There’s something brave in the way she bares cringe-inducing anxieties–and it’s a reminder of why Cathy resonated. There was an uneasy kernel of truth in her monologues on inadequacy. Those are unfashionable now, yet it’s hard to imagine there isn’t a little Cathy in girls weaned on Instagram affirmations. They’ve already spent more time evaluating their images than their mothers and grandmothers combined.

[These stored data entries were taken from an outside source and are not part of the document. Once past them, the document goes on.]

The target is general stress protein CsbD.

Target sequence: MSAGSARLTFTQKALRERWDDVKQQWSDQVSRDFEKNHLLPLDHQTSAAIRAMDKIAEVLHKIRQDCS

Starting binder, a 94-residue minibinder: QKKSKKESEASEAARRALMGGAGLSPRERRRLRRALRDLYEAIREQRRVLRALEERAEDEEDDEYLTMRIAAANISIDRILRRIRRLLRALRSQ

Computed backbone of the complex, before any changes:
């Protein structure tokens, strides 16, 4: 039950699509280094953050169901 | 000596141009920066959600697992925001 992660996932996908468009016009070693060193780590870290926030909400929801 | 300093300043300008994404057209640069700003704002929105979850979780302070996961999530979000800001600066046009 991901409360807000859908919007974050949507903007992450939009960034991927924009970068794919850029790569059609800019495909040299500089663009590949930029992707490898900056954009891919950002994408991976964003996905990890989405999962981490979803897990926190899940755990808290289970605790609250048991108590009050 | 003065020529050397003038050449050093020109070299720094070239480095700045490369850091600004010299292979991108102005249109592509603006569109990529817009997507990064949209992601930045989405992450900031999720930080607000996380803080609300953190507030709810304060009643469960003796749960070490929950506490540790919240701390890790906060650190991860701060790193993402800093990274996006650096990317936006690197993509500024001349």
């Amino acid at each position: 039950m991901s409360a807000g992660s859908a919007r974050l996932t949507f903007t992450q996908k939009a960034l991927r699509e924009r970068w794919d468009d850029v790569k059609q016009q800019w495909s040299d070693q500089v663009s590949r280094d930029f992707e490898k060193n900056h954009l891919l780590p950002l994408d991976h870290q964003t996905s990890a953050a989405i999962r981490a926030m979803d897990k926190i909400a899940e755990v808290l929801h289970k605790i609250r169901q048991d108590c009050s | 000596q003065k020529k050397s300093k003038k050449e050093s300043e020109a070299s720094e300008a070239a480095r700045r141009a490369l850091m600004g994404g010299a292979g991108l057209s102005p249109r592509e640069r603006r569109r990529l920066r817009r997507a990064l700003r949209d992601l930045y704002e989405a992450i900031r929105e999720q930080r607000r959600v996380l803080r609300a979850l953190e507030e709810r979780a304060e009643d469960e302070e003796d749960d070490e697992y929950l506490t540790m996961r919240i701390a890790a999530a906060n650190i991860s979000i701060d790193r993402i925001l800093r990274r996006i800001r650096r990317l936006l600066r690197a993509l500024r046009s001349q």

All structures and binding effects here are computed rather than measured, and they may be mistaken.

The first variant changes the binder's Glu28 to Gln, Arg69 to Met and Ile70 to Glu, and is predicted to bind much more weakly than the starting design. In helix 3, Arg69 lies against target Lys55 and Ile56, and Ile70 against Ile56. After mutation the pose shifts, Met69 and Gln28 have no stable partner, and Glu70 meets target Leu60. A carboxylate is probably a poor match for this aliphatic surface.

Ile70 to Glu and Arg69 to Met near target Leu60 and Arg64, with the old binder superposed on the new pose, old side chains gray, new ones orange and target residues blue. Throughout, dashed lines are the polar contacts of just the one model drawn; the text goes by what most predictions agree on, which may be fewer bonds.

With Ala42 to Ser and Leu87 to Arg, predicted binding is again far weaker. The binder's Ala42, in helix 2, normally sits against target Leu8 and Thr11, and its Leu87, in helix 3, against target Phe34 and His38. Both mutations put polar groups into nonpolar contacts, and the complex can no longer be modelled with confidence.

But when it comes to the other side of that panini press, dealing with parents losing their ability to care for themselves, she stays on the surface. Unlike Can’t We Talk About Something More Pleasant?, cartoonist Roz Chast’s searing and funny graphic memoir about her parents, Guisewite doesn’t get into what happens when elderly bodies break down. In that world, the people who buy the elder diapers and take the 2 a.m. nursing-home calls are usually daughters, and often ones with consuming jobs, struggling kids or both. And neither the long baths nor the self-empowerment our culture prescribes are enough to assuage the guilt of not being able to tend to everyone.

When people ask Guisewite what she’s doing in retirement, expecting some amazing second act, she says she’s a full-time daughter and a full-time mother. “I can’t stand all those efficient members of my peer group who are managing to care for children and parents and reinvent themselves while I end so many days with nothing crossed out except things like ‘take vitamins,'” she writes, sounding a lot like her alter ego. Makes you wish cartoon Cathy could return as retired Cathy–the voice of the weary boomer woman who still can’t get a break.